*** Opening of Data for analysis ***
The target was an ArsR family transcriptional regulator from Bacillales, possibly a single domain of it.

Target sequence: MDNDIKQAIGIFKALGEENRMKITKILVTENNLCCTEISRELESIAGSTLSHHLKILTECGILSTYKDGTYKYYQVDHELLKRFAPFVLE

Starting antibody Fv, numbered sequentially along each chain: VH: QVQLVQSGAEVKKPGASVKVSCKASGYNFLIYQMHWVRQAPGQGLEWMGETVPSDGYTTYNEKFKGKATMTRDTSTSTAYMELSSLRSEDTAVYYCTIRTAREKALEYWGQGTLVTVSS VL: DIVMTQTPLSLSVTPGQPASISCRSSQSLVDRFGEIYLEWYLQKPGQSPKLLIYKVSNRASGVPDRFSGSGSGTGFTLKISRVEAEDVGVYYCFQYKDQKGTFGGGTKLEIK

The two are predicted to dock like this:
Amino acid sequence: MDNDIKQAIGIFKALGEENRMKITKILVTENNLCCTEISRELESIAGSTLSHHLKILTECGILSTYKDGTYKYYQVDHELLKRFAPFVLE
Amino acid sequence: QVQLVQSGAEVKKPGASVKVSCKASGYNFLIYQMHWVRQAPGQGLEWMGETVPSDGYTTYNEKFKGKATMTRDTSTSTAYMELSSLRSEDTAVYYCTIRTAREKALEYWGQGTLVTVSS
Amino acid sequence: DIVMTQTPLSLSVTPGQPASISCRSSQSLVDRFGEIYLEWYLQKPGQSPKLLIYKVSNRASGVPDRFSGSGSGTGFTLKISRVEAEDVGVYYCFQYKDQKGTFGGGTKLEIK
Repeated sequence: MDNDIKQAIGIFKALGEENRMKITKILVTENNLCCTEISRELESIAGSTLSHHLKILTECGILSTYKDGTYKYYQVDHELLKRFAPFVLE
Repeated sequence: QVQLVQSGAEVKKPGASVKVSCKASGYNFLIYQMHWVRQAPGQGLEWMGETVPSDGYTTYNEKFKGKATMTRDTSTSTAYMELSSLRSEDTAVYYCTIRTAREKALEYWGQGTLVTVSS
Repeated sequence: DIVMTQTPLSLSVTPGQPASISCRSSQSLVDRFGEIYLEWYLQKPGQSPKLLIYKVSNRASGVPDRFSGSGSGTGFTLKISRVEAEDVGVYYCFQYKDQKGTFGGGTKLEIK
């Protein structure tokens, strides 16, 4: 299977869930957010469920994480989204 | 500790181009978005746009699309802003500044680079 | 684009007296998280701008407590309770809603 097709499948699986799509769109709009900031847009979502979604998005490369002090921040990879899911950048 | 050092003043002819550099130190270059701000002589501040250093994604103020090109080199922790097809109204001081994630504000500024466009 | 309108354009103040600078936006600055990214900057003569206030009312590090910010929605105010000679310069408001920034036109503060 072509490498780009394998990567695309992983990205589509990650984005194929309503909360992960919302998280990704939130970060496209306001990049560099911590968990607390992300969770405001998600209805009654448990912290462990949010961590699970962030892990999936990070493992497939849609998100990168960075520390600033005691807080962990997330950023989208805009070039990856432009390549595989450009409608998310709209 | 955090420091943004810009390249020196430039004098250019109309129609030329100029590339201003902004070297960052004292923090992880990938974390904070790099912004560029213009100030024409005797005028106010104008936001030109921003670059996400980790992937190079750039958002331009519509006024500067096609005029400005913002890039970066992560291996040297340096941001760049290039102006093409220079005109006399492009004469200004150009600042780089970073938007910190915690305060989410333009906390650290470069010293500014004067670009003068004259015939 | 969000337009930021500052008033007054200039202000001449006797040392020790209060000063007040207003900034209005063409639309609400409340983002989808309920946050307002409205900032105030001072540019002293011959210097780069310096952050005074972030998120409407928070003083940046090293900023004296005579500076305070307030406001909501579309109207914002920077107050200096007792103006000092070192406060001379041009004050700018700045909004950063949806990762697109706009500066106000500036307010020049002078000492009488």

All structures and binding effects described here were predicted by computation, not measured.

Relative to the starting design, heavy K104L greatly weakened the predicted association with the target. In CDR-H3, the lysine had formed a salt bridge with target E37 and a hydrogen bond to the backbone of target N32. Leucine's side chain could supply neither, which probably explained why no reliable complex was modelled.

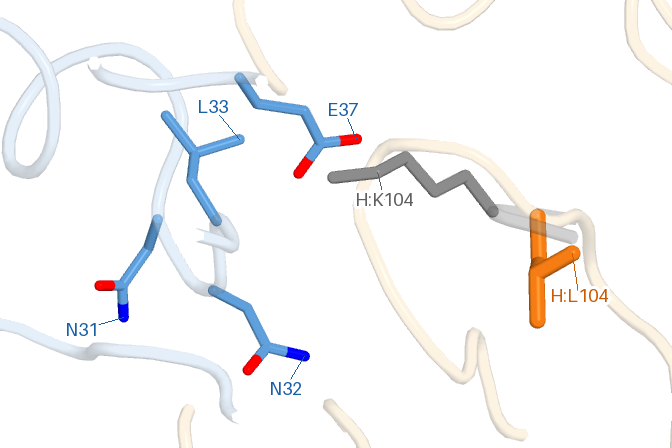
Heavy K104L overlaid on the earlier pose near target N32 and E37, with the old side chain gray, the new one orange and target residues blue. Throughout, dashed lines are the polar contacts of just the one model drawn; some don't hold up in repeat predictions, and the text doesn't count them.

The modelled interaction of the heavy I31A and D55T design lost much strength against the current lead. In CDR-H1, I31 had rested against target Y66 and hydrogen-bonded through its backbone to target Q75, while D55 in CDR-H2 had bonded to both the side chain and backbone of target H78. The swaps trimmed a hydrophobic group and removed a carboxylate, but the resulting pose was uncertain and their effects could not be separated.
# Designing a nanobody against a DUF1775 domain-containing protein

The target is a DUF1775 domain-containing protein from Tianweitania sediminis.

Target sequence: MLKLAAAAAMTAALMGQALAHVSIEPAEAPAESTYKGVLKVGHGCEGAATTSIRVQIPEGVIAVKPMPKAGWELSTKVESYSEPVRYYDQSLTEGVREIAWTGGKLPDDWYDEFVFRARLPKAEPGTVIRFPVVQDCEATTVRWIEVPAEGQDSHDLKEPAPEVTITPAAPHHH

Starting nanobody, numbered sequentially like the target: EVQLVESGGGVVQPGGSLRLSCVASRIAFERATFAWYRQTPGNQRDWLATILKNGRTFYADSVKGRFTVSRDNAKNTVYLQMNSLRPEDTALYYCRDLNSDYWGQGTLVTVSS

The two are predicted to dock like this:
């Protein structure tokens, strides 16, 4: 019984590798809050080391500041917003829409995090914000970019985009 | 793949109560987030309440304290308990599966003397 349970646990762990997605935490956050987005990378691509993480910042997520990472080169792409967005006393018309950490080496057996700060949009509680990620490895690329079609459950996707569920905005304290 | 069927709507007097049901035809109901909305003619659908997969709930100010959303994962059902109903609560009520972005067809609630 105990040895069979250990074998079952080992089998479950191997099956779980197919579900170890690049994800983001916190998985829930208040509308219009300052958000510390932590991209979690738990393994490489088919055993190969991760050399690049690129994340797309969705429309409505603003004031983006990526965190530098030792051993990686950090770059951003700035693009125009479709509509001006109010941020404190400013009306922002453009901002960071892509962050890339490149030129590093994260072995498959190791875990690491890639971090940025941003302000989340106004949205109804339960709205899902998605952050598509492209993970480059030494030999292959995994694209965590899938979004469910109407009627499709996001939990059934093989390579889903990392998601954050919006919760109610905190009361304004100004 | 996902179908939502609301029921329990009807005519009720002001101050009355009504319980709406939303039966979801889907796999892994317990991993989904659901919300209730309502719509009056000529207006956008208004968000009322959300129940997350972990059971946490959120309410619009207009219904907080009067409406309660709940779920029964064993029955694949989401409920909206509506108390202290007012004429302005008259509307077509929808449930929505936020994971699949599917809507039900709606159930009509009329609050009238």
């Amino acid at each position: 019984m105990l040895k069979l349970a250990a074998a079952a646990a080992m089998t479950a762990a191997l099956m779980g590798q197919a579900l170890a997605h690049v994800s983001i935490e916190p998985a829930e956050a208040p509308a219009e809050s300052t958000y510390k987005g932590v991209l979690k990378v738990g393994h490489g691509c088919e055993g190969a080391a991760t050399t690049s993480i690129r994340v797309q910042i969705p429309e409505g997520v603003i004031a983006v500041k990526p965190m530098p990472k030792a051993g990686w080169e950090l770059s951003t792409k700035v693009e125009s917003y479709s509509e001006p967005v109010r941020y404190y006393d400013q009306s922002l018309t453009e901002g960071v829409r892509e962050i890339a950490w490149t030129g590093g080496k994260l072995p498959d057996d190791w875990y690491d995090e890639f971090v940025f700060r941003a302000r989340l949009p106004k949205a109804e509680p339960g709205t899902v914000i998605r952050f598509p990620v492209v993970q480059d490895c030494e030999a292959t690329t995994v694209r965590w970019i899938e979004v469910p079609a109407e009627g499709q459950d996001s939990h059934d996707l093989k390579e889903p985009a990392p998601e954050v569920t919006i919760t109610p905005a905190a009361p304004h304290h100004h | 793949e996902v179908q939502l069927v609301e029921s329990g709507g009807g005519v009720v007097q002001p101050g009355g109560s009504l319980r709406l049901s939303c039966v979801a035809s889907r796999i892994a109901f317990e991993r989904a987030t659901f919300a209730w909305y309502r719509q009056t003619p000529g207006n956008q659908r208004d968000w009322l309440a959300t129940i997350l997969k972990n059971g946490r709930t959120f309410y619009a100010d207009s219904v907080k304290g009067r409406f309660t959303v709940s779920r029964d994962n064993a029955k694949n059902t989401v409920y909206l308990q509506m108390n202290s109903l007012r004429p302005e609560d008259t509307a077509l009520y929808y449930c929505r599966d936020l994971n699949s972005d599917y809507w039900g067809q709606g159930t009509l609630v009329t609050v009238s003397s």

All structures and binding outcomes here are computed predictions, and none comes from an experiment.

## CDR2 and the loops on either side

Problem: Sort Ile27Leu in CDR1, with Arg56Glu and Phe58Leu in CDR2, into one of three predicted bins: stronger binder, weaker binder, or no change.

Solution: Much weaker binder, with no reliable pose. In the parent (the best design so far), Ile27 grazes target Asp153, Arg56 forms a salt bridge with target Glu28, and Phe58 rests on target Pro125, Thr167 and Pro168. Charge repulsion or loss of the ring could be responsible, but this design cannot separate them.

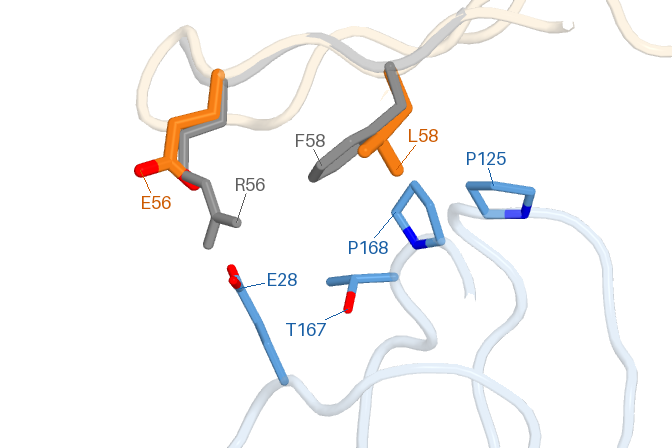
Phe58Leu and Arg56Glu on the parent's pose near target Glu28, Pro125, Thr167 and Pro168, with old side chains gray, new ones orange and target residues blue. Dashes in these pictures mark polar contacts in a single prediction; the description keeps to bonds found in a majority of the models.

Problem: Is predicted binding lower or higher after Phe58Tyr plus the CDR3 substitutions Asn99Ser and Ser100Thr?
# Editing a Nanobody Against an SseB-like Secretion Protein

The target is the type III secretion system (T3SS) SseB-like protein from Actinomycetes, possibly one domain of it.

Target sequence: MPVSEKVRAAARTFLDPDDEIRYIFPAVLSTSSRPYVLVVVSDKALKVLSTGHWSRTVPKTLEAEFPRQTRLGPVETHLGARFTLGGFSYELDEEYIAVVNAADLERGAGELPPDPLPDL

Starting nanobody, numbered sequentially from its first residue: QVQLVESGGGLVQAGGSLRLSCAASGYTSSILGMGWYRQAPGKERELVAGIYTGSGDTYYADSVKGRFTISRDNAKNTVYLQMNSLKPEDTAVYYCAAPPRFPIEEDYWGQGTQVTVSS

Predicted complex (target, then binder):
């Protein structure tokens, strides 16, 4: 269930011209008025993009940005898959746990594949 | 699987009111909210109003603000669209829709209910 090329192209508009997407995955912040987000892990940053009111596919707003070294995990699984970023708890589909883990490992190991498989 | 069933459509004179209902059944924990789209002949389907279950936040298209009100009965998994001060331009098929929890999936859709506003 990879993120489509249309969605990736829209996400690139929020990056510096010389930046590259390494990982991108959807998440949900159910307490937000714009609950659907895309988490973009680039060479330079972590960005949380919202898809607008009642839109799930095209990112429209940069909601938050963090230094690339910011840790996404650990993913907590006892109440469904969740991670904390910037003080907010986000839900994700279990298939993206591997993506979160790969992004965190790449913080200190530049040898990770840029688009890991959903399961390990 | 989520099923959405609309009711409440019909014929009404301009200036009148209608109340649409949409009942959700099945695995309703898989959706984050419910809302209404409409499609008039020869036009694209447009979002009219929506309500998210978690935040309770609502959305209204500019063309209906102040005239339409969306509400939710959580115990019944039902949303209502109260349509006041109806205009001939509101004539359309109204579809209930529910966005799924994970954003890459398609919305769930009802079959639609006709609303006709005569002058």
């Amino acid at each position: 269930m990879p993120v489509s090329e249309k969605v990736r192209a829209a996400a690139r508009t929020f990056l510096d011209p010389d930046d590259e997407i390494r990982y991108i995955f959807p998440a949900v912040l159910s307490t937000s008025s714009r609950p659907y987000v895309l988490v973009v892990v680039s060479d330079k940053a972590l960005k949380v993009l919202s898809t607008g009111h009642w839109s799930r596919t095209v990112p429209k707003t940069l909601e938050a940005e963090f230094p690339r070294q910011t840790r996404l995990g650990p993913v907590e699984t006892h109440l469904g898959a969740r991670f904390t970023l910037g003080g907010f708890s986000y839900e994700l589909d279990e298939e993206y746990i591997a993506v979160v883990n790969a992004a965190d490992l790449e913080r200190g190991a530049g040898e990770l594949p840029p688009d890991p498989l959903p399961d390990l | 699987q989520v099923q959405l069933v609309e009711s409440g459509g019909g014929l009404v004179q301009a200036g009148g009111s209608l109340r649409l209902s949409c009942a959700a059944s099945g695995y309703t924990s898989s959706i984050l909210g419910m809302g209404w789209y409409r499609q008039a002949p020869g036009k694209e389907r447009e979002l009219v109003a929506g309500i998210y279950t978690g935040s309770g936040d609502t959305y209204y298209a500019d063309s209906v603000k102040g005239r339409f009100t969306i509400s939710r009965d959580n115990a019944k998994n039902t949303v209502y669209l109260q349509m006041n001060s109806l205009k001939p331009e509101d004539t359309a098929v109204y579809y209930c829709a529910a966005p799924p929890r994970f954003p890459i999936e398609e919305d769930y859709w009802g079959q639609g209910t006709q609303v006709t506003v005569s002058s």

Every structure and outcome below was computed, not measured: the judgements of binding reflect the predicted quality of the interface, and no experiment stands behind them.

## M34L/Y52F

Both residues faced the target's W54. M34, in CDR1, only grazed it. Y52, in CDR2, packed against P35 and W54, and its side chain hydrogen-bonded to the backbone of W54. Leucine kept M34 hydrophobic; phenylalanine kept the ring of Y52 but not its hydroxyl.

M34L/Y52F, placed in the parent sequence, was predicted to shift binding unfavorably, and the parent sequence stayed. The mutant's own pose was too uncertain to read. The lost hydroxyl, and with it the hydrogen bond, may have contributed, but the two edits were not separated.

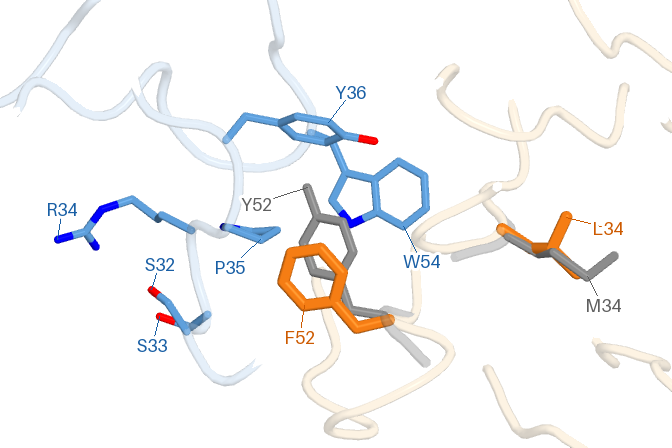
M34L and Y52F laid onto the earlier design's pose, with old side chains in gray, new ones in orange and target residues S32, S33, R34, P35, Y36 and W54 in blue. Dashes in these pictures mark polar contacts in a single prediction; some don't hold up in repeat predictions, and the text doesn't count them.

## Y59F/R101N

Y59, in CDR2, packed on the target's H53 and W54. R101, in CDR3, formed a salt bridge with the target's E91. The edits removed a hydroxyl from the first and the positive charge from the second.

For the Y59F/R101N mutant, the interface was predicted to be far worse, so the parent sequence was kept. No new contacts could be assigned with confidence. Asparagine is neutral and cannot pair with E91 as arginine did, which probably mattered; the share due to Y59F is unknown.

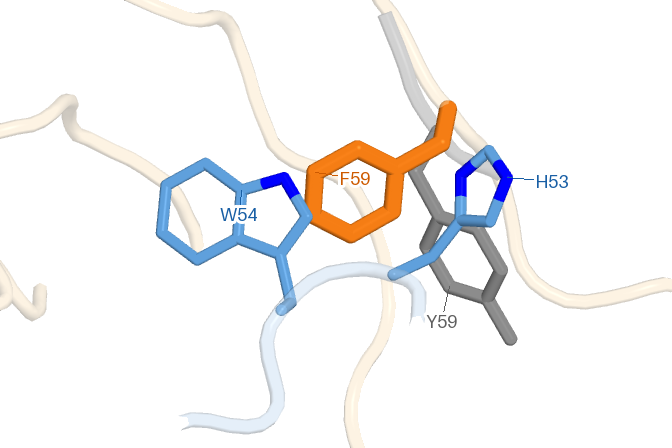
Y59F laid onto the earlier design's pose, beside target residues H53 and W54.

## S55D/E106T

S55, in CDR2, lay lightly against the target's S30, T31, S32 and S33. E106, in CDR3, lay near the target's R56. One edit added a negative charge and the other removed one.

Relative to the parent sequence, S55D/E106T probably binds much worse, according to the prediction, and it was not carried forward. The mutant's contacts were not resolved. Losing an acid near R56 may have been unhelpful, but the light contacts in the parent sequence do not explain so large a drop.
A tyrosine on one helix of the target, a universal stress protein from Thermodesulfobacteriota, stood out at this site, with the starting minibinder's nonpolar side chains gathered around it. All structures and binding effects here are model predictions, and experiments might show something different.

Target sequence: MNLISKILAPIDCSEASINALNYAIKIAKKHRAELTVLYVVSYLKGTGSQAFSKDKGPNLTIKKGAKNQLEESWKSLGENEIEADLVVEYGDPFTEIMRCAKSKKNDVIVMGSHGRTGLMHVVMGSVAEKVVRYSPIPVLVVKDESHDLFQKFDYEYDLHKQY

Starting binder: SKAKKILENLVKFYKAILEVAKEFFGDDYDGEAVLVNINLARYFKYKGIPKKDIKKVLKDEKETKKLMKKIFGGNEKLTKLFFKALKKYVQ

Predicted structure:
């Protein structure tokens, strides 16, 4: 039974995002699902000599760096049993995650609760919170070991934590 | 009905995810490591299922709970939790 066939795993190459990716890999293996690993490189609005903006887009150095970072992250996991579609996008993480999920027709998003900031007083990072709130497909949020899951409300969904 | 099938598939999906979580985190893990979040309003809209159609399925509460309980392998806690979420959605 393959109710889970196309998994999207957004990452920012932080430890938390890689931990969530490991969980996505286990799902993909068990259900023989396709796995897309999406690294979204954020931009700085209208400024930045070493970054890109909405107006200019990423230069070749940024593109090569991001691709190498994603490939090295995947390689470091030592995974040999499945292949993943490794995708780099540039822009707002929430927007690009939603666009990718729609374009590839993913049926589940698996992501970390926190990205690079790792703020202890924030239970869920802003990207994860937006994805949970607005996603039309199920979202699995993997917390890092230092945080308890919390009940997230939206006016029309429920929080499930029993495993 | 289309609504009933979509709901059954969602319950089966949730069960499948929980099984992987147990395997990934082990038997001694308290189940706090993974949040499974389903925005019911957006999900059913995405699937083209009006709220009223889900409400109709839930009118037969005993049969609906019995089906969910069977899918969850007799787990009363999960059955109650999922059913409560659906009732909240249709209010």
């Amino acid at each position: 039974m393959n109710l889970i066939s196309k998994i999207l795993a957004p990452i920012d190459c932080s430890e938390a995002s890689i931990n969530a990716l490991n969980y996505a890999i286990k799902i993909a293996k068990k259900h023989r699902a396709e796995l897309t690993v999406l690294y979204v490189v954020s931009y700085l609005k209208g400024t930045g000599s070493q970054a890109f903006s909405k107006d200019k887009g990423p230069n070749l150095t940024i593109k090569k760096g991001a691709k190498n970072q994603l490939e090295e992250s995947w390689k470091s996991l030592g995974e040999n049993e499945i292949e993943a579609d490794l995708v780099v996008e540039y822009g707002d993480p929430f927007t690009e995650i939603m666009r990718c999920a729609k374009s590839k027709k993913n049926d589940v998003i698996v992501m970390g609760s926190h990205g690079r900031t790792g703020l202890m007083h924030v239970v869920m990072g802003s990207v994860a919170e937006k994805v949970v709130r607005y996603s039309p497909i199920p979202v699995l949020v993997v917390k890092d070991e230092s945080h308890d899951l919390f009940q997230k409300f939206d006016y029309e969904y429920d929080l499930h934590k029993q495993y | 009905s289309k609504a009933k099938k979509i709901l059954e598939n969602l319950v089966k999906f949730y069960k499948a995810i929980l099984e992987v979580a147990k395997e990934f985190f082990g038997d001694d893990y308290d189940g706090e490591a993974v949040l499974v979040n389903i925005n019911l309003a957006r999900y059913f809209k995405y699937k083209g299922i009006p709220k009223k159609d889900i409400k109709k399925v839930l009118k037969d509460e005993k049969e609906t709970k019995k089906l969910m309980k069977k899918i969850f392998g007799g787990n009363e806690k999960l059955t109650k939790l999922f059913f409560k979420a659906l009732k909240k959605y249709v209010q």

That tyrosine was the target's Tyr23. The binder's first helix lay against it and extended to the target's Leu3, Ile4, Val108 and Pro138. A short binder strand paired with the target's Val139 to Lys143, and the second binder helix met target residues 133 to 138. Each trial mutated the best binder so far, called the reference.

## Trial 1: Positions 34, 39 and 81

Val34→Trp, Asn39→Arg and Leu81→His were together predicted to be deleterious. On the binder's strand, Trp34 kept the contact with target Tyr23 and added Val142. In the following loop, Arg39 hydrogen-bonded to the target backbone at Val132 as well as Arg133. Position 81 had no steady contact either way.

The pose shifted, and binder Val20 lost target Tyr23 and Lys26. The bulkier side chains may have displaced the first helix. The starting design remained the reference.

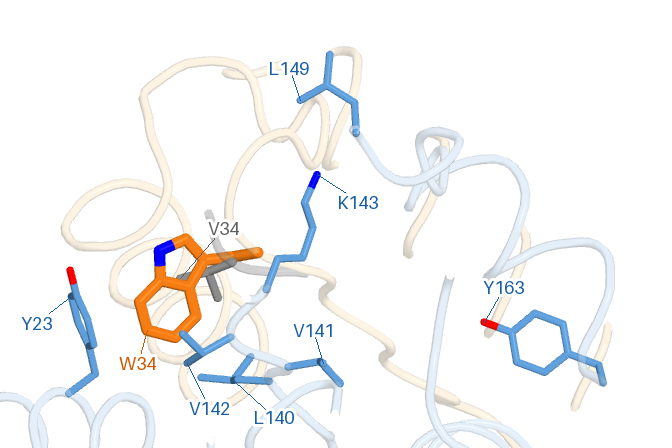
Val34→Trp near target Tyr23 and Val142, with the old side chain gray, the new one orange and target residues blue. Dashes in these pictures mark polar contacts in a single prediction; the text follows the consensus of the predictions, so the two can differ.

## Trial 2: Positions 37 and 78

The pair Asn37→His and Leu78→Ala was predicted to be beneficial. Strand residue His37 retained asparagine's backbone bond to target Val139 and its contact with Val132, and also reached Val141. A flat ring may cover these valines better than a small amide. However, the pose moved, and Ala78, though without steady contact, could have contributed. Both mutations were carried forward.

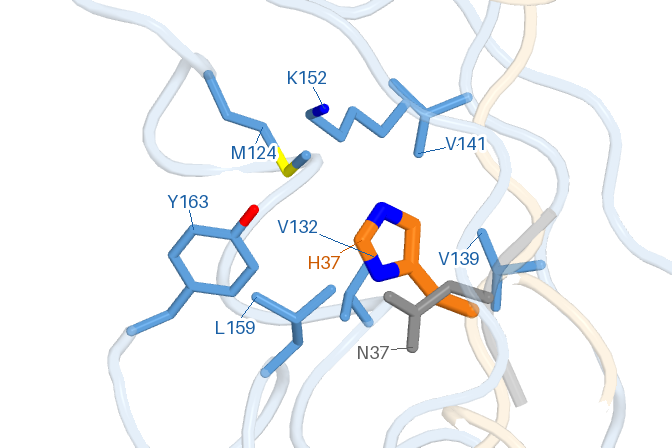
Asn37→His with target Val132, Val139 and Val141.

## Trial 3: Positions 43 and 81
*** Close of Data for analysis ***
Exercise: Show each line in the entries that holds the string "formed".

Answer to this task:
Relative to the starting design, heavy K104L greatly weakened the predicted association with the target. In CDR-H3, the lysine had formed a salt bridge with target E37 and a hydrogen bond to the backbone of target N32. Leucine's side chain could supply neither, which probably explained why no reliable complex was modelled.
Y59, in CDR2, packed on the target's H53 and W54. R101, in CDR3, formed a salt bridge with the target's E91. The edits removed a hydroxyl from the first and the positive charge from the second.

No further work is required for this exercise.